Micro AM and Production
The use of micro AM in production has been increasing in recent years, particularly in niche applications where the ability to produce highly complex and customized parts is critical. For example, micro AM is commonly used in the production of microfluidic devices, dental implants, and aerospace components, among others. In these applications, the advantages of micro AM, such as the ability to produce complex geometries and the use of a wide range of materials, outweigh the disadvantages of slower production speed and higher cost. Micro AM is not always the most cost-effective method for production, but it can be used for producing small quantities of highly complex and customized components, particularly in niche applications.
What does Micro AM mean for me?
Micro AM promotes innovation, and stimulates cost and time-to-market reductions. Success using micro AM is measured in microns and hours. Micron-level detail can be achieved without the need to fabricate tools, and this means that you can have intricate and geometrically complex prototypes in a matter of hours.
With micro AM, the absence of the requirement for a physical tool lifts the lid for design engineers to think out of the box and attain design goals previously unimaginable. This design freedom coupled with the inherent manufacturing agility that is a core characteristic of AM requires a root and branch re-assessment of all aspects of the product development process, a disruption that is a spur to the stimulation of future product successes and enhanced market-share and profitability.
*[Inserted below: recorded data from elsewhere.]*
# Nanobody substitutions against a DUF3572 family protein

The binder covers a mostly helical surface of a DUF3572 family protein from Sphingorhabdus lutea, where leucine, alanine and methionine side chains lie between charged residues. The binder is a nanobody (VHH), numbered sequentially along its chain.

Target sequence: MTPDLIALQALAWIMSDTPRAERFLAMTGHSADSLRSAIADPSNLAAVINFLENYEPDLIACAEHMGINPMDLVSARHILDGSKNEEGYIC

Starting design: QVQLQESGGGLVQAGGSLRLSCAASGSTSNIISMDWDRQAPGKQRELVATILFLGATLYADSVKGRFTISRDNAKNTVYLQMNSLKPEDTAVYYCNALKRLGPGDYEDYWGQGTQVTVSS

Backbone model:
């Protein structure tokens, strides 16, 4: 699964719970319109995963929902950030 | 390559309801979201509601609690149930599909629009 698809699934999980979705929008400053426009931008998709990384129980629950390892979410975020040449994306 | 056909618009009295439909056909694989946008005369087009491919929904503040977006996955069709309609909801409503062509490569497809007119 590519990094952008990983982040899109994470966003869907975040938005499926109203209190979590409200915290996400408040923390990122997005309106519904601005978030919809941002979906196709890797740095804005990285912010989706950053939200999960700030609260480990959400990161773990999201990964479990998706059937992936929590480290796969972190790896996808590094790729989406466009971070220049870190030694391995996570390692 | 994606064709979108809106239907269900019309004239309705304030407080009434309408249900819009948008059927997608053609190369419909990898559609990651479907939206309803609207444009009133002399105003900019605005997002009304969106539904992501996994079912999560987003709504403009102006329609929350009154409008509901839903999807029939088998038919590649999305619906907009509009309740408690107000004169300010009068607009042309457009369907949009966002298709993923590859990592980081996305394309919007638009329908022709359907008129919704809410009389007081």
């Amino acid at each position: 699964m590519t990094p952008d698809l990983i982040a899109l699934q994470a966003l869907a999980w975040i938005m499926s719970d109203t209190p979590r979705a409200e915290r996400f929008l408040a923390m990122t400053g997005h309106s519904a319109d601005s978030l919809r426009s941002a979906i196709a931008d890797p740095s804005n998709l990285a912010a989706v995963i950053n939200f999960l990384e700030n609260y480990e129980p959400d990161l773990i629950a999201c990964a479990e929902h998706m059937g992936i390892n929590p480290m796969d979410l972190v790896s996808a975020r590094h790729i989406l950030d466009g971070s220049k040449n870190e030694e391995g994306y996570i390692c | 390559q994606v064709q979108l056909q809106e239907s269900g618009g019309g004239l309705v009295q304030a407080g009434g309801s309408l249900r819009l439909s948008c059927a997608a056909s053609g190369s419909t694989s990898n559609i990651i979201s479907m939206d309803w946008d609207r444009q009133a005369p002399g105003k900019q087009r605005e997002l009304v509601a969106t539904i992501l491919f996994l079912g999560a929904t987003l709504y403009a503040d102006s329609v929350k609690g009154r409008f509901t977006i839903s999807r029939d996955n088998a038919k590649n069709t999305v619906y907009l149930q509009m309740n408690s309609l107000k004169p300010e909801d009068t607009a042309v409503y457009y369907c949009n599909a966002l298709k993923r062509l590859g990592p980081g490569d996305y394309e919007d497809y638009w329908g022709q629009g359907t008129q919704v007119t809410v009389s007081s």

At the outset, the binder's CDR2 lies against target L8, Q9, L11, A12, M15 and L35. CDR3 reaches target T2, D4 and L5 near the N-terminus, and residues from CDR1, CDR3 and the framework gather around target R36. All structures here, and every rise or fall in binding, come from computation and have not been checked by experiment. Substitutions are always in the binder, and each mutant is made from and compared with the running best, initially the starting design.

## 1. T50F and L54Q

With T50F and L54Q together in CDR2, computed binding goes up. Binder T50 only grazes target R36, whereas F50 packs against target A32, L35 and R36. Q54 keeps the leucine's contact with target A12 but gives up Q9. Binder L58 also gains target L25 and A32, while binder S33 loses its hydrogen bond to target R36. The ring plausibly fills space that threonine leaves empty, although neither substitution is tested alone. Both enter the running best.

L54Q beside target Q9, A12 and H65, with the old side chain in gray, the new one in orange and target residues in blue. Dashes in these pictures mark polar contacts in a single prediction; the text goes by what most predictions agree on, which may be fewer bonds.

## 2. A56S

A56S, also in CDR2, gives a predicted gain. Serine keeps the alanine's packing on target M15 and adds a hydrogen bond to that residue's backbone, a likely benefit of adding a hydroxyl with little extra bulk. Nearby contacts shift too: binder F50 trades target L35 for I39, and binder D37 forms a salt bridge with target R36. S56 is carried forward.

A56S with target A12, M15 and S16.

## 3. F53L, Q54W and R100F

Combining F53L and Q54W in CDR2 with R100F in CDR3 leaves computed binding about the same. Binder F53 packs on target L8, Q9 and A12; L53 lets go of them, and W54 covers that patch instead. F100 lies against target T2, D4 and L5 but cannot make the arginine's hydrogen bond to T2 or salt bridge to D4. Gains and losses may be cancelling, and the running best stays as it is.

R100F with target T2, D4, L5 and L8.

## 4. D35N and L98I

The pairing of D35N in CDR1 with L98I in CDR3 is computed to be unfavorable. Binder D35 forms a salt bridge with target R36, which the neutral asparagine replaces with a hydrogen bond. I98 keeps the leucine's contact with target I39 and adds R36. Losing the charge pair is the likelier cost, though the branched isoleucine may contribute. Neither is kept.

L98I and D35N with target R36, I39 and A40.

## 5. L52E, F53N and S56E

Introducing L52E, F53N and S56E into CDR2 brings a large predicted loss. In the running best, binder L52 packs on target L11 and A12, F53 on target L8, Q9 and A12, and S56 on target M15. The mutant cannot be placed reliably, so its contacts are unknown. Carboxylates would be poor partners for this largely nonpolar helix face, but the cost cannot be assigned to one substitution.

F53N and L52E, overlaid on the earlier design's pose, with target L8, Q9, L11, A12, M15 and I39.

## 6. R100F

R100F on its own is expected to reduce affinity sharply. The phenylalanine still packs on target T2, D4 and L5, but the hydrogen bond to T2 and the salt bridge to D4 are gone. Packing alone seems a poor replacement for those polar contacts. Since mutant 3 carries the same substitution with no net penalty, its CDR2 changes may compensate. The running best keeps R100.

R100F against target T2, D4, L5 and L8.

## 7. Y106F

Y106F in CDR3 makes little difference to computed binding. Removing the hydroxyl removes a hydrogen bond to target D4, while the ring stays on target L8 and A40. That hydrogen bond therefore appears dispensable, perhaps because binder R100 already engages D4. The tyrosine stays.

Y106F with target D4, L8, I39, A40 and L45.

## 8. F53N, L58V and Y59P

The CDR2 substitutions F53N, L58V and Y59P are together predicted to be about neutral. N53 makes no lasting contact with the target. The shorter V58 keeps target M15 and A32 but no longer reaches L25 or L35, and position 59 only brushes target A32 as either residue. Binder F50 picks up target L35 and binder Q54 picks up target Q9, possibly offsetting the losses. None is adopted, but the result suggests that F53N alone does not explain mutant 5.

Micro AM also promotes the reduction of iterative process, assembly, and inventory. This means that significant operational cost benefits are now attainable at the micro manufacturing level.
Micro AM and Direct Tooling
Through a combination of design optimisation and improvements in materials, it is now possible to additively manufacture Direct Rapid Soft Tooling (DRST) which we can use to injection mold real parts. This unlocks new business possibilities for mold makers and manufacturers who up until this point have been restricted to the use of long lead time and expensive traditionally manufactured mold tools for the achievement of any volume of molding, from prototype runs all the way through to mass manufacture. The business case for a process chain that includes DRST, with dramatically shorter lead times at reduced cost is obviously compelling.